Playing with colour in relation to light. I'm not particularly fond of this after I realized that I was paying too much attention to where my core shadows where, my full light blocks and my rim lighting rather than having a strong underlying understanding of the planes to support it, with a strong underlying anatomy to support that. The quick construction you see there was more of an afterthought when I realized I was essentially working backwards; rendering first and leaving construction till later.

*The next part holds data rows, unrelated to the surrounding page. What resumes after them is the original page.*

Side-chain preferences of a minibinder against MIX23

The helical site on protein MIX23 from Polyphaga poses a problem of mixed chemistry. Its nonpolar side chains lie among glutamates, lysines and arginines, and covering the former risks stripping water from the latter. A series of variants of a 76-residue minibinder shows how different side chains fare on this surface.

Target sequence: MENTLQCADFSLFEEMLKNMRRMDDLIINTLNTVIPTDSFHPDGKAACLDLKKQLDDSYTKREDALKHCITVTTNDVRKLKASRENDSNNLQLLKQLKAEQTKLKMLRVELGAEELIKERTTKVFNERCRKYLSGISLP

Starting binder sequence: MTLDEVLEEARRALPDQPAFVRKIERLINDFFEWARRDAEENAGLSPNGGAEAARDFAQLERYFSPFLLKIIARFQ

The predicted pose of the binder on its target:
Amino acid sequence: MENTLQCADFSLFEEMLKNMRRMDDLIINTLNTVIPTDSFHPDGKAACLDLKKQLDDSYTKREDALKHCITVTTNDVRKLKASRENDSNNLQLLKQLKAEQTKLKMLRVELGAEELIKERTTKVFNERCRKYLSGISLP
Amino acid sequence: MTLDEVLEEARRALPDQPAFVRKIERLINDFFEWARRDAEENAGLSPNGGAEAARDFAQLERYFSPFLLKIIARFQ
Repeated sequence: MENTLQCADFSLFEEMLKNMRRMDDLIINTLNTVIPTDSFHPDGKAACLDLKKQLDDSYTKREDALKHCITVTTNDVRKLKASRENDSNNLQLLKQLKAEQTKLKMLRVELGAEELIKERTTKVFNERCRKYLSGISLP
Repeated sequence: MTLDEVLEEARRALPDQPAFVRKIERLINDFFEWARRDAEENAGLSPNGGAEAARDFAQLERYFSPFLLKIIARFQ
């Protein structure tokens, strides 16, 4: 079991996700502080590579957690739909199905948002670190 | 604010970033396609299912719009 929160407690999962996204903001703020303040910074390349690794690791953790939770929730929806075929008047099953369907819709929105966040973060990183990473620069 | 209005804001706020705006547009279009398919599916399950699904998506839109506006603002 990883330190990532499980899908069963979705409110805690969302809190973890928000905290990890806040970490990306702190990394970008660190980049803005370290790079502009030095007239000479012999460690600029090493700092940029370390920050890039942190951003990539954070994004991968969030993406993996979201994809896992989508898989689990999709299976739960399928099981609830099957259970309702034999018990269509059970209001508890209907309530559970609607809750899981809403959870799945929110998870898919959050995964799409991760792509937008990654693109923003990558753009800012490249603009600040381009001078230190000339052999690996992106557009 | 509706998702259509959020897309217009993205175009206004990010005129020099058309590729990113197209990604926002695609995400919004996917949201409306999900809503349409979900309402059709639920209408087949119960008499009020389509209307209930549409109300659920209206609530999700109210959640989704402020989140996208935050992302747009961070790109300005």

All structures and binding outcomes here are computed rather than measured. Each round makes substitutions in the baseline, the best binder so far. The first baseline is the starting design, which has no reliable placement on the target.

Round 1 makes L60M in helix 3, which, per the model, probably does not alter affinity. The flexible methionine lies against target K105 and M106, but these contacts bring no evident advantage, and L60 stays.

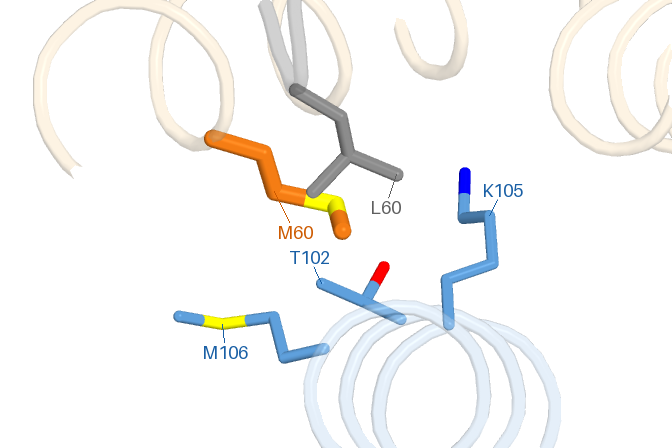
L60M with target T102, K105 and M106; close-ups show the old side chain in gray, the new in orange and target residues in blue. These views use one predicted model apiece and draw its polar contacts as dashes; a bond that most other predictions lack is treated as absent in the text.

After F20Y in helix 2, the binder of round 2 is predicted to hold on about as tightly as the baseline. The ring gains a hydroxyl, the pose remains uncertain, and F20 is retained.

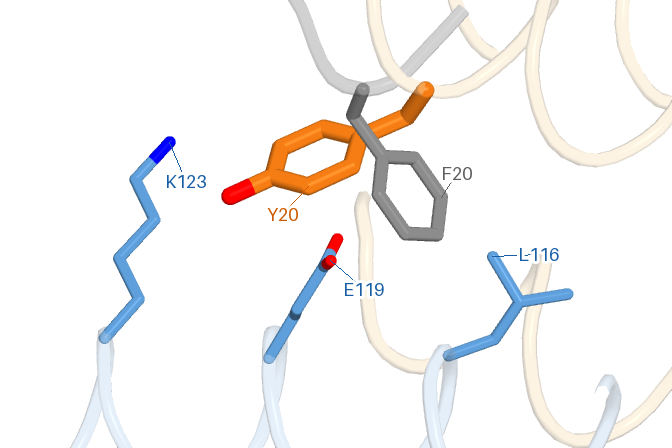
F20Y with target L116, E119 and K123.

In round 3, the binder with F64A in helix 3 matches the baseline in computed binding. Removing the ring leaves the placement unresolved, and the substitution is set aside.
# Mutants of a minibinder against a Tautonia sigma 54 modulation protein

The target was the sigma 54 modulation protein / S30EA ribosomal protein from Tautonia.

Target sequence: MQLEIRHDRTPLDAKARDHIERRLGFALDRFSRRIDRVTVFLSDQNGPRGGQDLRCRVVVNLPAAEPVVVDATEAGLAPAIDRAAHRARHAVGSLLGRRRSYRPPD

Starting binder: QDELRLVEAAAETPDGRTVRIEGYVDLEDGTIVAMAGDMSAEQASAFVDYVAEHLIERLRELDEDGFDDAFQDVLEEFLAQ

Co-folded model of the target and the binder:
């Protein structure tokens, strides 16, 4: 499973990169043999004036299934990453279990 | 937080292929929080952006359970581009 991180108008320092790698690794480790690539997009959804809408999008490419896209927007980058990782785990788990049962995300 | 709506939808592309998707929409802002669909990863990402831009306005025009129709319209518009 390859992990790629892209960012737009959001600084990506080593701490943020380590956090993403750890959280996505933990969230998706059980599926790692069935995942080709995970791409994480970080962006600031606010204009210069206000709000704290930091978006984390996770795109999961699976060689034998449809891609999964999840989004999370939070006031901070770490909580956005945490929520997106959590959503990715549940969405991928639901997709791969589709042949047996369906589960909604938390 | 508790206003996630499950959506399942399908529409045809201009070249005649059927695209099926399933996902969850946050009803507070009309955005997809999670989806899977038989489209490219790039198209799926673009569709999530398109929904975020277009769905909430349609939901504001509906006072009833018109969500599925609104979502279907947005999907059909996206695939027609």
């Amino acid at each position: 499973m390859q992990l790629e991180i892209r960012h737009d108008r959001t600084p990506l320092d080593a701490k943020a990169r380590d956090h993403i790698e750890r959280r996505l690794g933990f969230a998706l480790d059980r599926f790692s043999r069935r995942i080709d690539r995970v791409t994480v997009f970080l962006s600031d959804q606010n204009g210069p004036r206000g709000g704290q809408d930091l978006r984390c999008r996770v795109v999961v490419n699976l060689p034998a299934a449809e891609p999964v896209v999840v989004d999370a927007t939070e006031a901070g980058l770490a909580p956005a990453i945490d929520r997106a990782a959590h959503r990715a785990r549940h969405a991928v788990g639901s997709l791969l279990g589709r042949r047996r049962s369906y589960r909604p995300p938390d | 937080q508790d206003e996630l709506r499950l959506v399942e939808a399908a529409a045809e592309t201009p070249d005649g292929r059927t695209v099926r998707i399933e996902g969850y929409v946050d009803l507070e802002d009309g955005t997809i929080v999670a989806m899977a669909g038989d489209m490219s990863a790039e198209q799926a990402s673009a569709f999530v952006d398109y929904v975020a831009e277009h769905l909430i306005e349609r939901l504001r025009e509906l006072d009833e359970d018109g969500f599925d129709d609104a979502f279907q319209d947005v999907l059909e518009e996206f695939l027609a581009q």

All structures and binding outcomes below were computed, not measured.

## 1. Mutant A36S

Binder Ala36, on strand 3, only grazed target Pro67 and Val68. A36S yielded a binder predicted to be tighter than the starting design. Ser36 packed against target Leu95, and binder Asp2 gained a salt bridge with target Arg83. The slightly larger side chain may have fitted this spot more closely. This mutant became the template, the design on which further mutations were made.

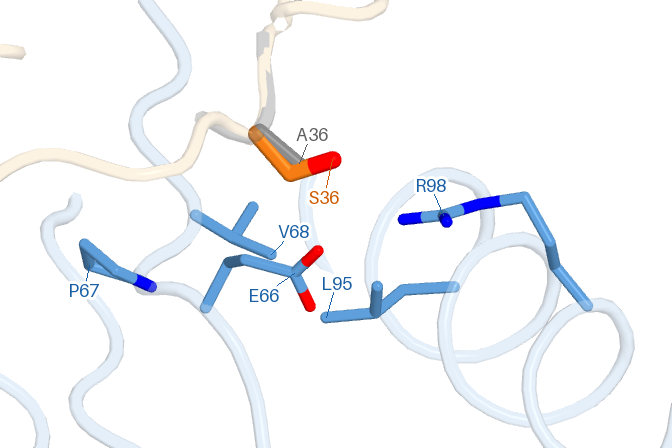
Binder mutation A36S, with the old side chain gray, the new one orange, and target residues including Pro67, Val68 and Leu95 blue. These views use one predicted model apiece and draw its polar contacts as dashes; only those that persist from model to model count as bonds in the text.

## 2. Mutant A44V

Yes, I did this after watching Avatar again (for research purposes I swear) and yes, I could think of nothing but blue people. Initially I did this to try and figure out how the light's sun would actually react on such a blue surface, but I got so carried away with the blue in the picture that it ended up being monochromatic. At best the rim lighting is mixed with a little bit of green just to try and slightly bias towards sun yellow/gold/red, but if I went any further than that, it felt out of place. I think to have solved that I should have put in the atmosphere first and determined the colour of the whole scene before trying to figure out how the skin tones would react to it.
So, short lesson learned from this painting: Be more conscious of my work pipeline.
Construct the anatomy first,
work out the planes second,
determine scene lighting,
determine object colours (assuming composition isn't an issue)
try to figure out the clusterfudge that lighting is.
Oh James Gurney, don't fail me now.
I want to reconstruct the anatomy again, but after seeing
Allison Theus' Deviantart library of creature designs, I don't feel like bothering.
Thus ends studies on the 24th of June.